What you need to do: Each line that contains the word "assembly" counts once; give the total for the records below and nothing else.

Input for this task:

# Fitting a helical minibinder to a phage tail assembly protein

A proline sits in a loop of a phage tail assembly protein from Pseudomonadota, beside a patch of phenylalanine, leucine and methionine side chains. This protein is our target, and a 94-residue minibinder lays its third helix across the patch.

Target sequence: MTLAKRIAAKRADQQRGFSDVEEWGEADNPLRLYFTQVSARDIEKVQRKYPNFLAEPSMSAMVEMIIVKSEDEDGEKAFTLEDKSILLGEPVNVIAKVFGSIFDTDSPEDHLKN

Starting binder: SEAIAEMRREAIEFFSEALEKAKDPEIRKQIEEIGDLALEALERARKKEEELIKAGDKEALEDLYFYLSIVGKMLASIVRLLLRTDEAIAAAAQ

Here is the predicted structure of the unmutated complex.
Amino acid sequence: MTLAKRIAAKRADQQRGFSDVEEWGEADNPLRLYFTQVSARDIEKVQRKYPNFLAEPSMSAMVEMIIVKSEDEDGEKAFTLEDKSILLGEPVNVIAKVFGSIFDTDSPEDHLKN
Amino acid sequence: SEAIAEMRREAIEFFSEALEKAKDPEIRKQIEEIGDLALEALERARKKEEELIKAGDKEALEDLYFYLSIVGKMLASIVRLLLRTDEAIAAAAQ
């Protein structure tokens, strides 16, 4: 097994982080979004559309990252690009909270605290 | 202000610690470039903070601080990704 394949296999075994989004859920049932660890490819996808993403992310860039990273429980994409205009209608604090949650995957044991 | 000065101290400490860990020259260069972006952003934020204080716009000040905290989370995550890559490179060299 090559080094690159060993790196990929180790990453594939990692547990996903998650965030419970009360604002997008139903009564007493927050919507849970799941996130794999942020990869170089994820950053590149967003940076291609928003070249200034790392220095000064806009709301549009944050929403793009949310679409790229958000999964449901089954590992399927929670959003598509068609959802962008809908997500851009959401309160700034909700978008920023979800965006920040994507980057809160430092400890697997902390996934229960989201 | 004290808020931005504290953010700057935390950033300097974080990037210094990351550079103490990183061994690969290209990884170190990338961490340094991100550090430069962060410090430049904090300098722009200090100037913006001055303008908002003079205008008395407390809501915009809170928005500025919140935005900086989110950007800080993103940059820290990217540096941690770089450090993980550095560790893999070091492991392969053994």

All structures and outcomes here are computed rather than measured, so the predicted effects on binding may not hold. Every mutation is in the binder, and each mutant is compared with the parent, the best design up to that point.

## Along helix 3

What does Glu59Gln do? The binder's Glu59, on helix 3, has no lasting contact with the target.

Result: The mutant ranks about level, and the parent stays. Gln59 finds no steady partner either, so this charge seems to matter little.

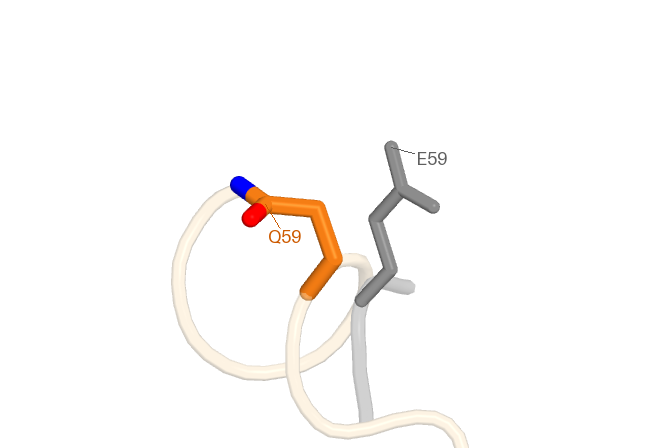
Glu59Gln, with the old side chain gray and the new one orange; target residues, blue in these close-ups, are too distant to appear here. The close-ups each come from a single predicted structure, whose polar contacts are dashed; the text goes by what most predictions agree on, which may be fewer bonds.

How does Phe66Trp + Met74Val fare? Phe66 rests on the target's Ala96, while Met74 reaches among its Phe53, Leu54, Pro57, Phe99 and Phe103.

Output below: 2